BEGIN Dataset excerpts
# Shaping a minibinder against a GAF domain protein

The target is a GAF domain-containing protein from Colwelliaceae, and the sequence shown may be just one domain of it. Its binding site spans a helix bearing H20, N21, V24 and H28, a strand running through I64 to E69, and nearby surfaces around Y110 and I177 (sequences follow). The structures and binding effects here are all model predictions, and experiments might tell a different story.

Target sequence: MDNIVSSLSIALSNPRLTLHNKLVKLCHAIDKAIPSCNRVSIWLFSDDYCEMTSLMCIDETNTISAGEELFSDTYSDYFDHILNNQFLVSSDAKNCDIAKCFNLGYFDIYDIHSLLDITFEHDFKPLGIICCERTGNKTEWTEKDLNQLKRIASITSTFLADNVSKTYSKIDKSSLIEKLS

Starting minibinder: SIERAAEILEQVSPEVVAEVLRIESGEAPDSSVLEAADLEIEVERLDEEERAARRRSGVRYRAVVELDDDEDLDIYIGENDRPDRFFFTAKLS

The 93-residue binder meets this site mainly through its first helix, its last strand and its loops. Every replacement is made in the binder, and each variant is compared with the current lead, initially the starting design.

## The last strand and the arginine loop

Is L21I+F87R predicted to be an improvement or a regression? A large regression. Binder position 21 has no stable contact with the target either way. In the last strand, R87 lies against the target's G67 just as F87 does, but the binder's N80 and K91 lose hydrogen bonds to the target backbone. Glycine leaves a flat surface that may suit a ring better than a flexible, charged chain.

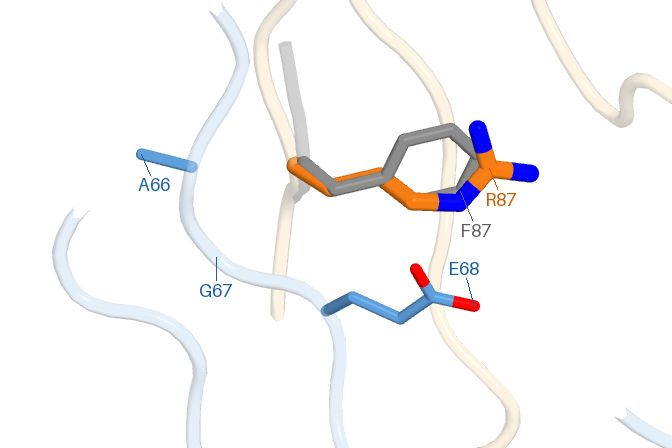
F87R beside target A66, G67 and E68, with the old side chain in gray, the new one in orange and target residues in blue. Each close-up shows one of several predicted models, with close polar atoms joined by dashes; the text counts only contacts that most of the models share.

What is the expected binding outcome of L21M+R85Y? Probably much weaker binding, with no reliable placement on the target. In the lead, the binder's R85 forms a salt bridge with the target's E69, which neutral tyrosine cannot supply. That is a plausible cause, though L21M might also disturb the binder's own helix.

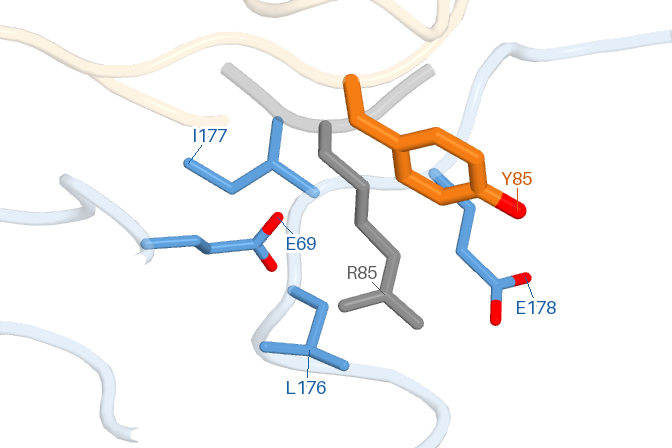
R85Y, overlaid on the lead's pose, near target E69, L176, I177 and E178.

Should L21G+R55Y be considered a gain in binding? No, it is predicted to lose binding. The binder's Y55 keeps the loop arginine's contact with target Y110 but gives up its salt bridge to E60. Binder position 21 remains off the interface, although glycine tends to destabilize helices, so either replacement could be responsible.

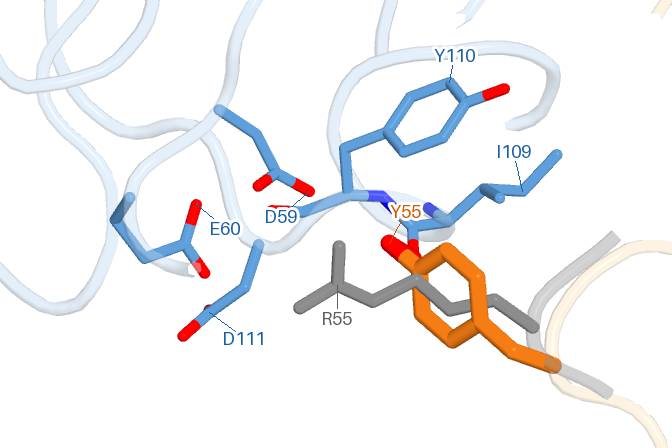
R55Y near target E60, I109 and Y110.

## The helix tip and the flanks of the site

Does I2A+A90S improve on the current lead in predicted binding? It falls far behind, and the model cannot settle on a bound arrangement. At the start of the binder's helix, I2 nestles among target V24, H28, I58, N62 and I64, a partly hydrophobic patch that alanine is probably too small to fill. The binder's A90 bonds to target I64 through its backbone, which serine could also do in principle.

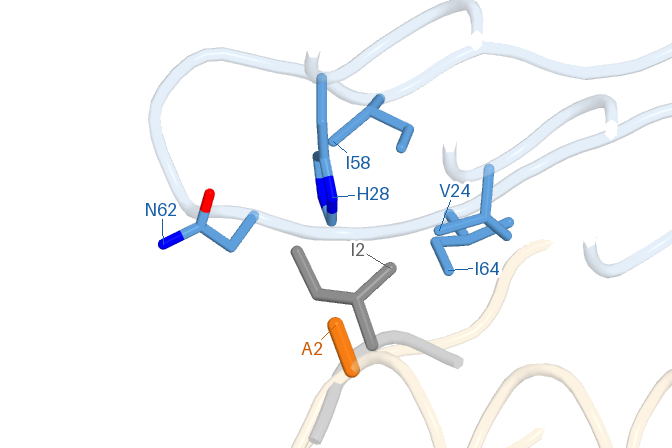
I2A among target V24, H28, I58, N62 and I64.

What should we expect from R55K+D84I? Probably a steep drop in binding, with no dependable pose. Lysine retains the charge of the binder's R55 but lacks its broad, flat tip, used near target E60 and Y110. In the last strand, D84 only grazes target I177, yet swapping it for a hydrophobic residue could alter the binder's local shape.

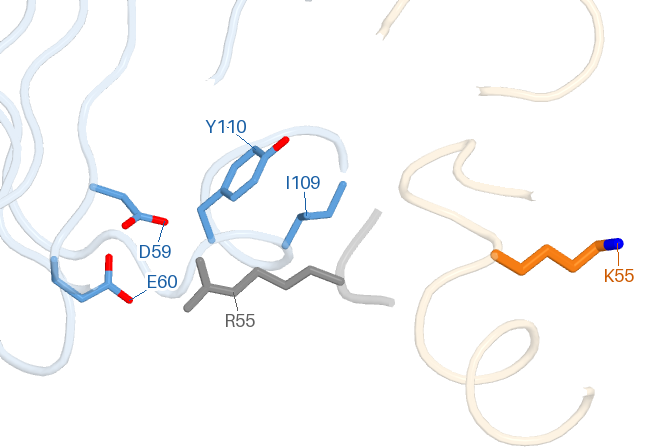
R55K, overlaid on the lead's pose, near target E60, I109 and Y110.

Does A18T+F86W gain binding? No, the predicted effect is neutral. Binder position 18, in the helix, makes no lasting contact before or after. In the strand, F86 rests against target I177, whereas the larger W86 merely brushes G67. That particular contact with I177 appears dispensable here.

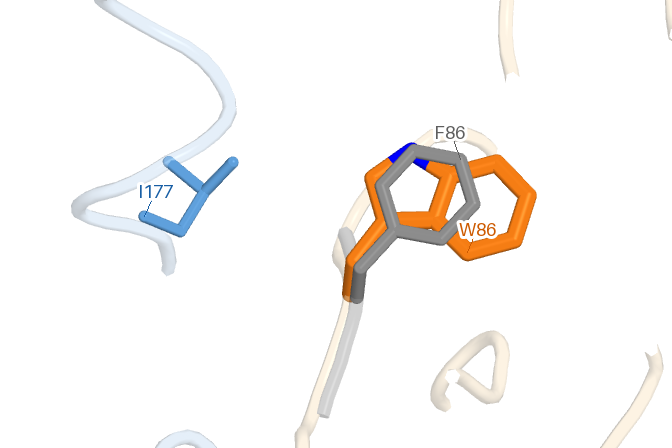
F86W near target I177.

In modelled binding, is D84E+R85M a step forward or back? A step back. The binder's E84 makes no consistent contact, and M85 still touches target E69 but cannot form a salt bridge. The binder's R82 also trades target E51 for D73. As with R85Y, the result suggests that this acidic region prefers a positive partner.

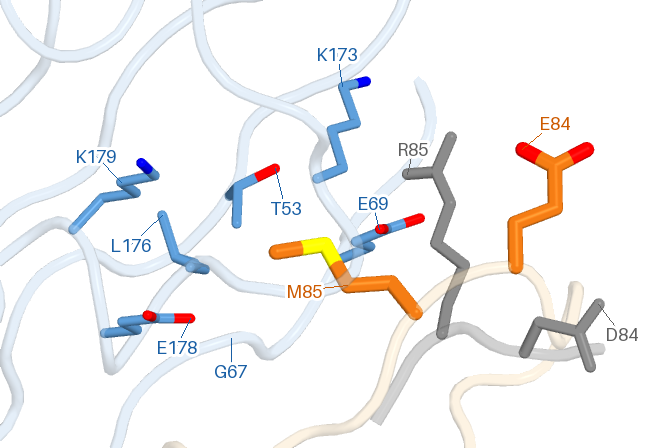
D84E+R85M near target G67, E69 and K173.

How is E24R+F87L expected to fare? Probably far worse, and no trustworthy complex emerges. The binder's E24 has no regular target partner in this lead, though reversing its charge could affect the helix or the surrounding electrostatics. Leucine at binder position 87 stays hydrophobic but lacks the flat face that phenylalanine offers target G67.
END Dataset excerpts
BEGIN Dataset excerpts
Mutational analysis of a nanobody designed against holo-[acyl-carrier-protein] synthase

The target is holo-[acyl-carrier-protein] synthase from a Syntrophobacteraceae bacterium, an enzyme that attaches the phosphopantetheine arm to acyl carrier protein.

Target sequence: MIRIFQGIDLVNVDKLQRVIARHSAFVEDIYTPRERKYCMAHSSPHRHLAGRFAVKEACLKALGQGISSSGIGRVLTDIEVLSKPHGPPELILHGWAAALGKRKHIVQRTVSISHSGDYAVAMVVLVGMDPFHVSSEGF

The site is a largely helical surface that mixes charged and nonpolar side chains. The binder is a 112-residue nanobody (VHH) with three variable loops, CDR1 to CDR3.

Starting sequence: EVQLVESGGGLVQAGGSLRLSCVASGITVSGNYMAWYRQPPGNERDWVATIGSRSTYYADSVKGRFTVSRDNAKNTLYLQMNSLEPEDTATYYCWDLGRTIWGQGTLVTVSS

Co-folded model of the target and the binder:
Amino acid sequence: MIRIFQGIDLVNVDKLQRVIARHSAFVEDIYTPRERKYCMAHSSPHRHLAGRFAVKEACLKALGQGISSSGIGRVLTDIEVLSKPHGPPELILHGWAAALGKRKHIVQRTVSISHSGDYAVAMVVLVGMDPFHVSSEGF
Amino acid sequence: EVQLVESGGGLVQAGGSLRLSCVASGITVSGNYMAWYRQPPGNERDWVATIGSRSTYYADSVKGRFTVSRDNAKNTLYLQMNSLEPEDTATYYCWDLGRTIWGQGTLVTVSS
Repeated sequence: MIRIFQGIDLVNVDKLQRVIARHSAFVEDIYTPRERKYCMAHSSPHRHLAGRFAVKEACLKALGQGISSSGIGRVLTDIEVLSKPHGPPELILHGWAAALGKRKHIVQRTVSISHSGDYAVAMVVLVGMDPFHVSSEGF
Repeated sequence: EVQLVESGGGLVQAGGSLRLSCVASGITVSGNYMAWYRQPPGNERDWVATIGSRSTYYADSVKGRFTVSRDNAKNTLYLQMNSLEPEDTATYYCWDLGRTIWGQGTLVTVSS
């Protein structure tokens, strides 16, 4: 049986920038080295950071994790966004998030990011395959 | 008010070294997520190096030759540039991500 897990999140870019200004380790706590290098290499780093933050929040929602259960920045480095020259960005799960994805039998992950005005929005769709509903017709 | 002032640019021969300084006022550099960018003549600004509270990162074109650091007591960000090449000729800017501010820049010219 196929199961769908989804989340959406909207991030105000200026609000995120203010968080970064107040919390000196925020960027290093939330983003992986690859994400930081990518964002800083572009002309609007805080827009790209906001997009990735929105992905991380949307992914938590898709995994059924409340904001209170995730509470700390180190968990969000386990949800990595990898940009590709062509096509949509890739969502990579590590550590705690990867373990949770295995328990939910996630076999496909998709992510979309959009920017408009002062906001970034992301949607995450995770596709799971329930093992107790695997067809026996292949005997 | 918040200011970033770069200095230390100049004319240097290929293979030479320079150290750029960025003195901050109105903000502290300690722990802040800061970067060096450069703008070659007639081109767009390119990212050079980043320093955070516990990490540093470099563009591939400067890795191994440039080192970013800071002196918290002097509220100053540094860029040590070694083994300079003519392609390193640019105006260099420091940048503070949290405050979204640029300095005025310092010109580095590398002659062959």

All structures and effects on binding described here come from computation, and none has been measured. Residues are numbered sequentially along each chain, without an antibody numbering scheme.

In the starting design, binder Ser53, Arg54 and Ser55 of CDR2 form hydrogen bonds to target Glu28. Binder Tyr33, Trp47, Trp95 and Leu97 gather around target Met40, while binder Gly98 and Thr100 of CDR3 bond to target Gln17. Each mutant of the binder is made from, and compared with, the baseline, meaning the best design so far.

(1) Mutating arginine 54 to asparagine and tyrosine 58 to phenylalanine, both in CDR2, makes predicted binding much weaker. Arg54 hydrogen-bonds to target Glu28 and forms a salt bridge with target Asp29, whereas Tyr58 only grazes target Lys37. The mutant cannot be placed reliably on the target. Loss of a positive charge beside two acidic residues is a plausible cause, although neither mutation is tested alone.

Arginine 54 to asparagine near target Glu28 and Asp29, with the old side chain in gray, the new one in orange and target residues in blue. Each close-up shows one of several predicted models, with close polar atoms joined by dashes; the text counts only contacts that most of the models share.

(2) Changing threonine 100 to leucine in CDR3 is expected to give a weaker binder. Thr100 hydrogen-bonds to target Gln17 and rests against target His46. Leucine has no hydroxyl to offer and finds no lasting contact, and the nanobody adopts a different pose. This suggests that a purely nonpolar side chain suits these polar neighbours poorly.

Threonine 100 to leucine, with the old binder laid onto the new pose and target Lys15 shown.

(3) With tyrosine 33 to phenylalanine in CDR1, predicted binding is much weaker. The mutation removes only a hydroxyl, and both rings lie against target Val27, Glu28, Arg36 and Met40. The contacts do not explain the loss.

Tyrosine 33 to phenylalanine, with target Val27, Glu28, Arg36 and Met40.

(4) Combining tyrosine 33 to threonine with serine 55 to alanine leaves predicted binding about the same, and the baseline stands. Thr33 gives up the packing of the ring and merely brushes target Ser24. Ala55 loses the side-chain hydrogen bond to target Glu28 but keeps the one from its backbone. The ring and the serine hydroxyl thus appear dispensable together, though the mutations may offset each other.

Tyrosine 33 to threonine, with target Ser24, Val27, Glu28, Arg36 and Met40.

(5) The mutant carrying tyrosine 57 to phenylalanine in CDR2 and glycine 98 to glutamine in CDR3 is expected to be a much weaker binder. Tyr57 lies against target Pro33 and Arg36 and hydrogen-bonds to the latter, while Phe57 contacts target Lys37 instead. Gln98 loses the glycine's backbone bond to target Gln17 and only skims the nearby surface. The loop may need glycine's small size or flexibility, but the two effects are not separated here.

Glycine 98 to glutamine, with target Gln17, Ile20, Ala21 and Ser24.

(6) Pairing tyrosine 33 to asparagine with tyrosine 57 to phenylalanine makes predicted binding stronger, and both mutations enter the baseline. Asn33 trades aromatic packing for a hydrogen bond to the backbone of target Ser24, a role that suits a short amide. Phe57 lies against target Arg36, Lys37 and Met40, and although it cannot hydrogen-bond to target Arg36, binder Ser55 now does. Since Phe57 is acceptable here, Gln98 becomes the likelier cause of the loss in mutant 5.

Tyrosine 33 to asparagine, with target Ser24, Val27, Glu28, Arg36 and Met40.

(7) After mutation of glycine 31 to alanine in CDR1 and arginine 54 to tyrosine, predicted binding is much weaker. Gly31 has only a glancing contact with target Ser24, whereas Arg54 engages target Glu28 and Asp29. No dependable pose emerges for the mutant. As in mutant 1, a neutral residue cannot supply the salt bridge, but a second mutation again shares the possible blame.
END Dataset excerpts
Exercise:
A word-for-word copy of the lines above from the one with "Tyrosine 33 to threonine, with" through the one with "(7) After mutation", inclusive, is the only output wanted.

Result for this exercise:
Tyrosine 33 to threonine, with target Ser24, Val27, Glu28, Arg36 and Met40.

(5) The mutant carrying tyrosine 57 to phenylalanine in CDR2 and glycine 98 to glutamine in CDR3 is expected to be a much weaker binder. Tyr57 lies against target Pro33 and Arg36 and hydrogen-bonds to the latter, while Phe57 contacts target Lys37 instead. Gln98 loses the glycine's backbone bond to target Gln17 and only skims the nearby surface. The loop may need glycine's small size or flexibility, but the two effects are not separated here.

Glycine 98 to glutamine, with target Gln17, Ile20, Ala21 and Ser24.

(6) Pairing tyrosine 33 to asparagine with tyrosine 57 to phenylalanine makes predicted binding stronger, and both mutations enter the baseline. Asn33 trades aromatic packing for a hydrogen bond to the backbone of target Ser24, a role that suits a short amide. Phe57 lies against target Arg36, Lys37 and Met40, and although it cannot hydrogen-bond to target Arg36, binder Ser55 now does. Since Phe57 is acceptable here, Gln98 becomes the likelier cause of the loss in mutant 5.

Tyrosine 33 to asparagine, with target Ser24, Val27, Glu28, Arg36 and Met40.

(7) After mutation of glycine 31 to alanine in CDR1 and arginine 54 to tyrosine, predicted binding is much weaker. Gly31 has only a glancing contact with target Ser24, whereas Arg54 engages target Glu28 and Asp29. No dependable pose emerges for the mutant. As in mutant 1, a neutral residue cannot supply the salt bridge, but a second mutation again shares the possible blame.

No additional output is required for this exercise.